WORK REQUIRED - No pictures in the copy, please: retype all the records exactly.

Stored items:
"""

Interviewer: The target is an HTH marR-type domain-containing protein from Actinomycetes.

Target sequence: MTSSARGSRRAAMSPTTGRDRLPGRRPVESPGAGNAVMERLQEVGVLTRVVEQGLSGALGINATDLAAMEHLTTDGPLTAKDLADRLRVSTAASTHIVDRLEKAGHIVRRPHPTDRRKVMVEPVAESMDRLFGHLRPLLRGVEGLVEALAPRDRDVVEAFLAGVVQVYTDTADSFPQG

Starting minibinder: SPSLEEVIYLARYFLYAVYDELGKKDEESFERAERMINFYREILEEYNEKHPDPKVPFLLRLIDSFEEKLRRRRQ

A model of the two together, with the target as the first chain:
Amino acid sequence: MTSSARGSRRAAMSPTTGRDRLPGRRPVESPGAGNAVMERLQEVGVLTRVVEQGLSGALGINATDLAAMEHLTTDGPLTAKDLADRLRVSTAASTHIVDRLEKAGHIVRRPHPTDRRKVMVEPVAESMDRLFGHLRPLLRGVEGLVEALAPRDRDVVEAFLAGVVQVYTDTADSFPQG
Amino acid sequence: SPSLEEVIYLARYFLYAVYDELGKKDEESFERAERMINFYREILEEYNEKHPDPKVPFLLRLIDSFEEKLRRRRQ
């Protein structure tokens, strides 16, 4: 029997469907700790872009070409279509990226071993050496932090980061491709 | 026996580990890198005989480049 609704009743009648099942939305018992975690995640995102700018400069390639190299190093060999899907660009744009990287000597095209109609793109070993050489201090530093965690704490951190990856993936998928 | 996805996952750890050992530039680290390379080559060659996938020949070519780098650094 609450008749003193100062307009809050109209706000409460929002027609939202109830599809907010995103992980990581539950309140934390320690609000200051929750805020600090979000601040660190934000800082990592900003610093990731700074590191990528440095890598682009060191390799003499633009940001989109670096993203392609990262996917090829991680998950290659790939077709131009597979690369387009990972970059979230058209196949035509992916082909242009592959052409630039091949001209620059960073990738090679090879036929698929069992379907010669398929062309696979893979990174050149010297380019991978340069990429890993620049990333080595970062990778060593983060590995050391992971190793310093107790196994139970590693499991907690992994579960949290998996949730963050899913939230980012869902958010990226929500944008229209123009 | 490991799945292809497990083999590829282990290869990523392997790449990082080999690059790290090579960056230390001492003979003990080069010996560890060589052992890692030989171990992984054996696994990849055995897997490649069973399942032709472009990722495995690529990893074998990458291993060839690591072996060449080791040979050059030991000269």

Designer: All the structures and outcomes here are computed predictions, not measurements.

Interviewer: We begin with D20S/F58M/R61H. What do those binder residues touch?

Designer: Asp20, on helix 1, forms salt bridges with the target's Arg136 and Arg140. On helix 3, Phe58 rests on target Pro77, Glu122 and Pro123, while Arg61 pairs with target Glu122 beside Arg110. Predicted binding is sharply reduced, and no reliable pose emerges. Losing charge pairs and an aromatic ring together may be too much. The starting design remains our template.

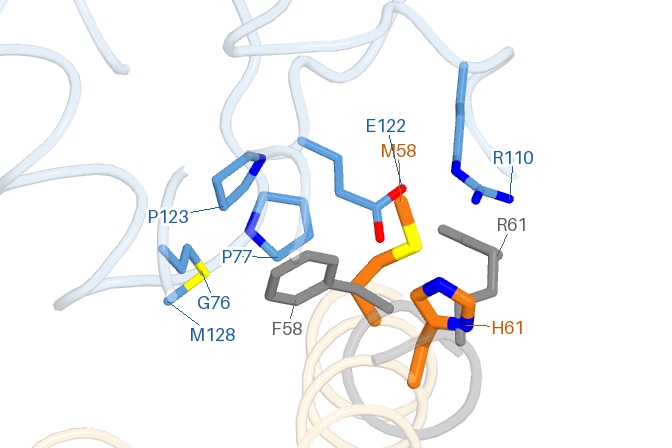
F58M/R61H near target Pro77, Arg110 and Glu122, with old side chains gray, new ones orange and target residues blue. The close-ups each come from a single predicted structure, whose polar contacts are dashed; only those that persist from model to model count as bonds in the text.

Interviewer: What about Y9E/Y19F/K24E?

"""

WRITTEN RESPONSE -
Interviewer: The target is an HTH marR-type domain-containing protein from Actinomycetes.

Target sequence: MTSSARGSRRAAMSPTTGRDRLPGRRPVESPGAGNAVMERLQEVGVLTRVVEQGLSGALGINATDLAAMEHLTTDGPLTAKDLADRLRVSTAASTHIVDRLEKAGHIVRRPHPTDRRKVMVEPVAESMDRLFGHLRPLLRGVEGLVEALAPRDRDVVEAFLAGVVQVYTDTADSFPQG

Starting minibinder: SPSLEEVIYLARYFLYAVYDELGKKDEESFERAERMINFYREILEEYNEKHPDPKVPFLLRLIDSFEEKLRRRRQ

A model of the two together, with the target as the first chain:
Amino acid sequence: MTSSARGSRRAAMSPTTGRDRLPGRRPVESPGAGNAVMERLQEVGVLTRVVEQGLSGALGINATDLAAMEHLTTDGPLTAKDLADRLRVSTAASTHIVDRLEKAGHIVRRPHPTDRRKVMVEPVAESMDRLFGHLRPLLRGVEGLVEALAPRDRDVVEAFLAGVVQVYTDTADSFPQG
Amino acid sequence: SPSLEEVIYLARYFLYAVYDELGKKDEESFERAERMINFYREILEEYNEKHPDPKVPFLLRLIDSFEEKLRRRRQ
């Protein structure tokens, strides 16, 4: 029997469907700790872009070409279509990226071993050496932090980061491709 | 026996580990890198005989480049 609704009743009648099942939305018992975690995640995102700018400069390639190299190093060999899907660009744009990287000597095209109609793109070993050489201090530093965690704490951190990856993936998928 | 996805996952750890050992530039680290390379080559060659996938020949070519780098650094 609450008749003193100062307009809050109209706000409460929002027609939202109830599809907010995103992980990581539950309140934390320690609000200051929750805020600090979000601040660190934000800082990592900003610093990731700074590191990528440095890598682009060191390799003499633009940001989109670096993203392609990262996917090829991680998950290659790939077709131009597979690369387009990972970059979230058209196949035509992916082909242009592959052409630039091949001209620059960073990738090679090879036929698929069992379907010669398929062309696979893979990174050149010297380019991978340069990429890993620049990333080595970062990778060593983060590995050391992971190793310093107790196994139970590693499991907690992994579960949290998996949730963050899913939230980012869902958010990226929500944008229209123009 | 490991799945292809497990083999590829282990290869990523392997790449990082080999690059790290090579960056230390001492003979003990080069010996560890060589052992890692030989171990992984054996696994990849055995897997490649069973399942032709472009990722495995690529990893074998990458291993060839690591072996060449080791040979050059030991000269």

Designer: All the structures and outcomes here are computed predictions, not measurements.

Interviewer: We begin with D20S/F58M/R61H. What do those binder residues touch?

Designer: Asp20, on helix 1, forms salt bridges with the target's Arg136 and Arg140. On helix 3, Phe58 rests on target Pro77, Glu122 and Pro123, while Arg61 pairs with target Glu122 beside Arg110. Predicted binding is sharply reduced, and no reliable pose emerges. Losing charge pairs and an aromatic ring together may be too much. The starting design remains our template.

F58M/R61H near target Pro77, Arg110 and Glu122, with old side chains gray, new ones orange and target residues blue. The close-ups each come from a single predicted structure, whose polar contacts are dashed; only those that persist from model to model count as bonds in the text.

Interviewer: What about Y9E/Y19F/K24E?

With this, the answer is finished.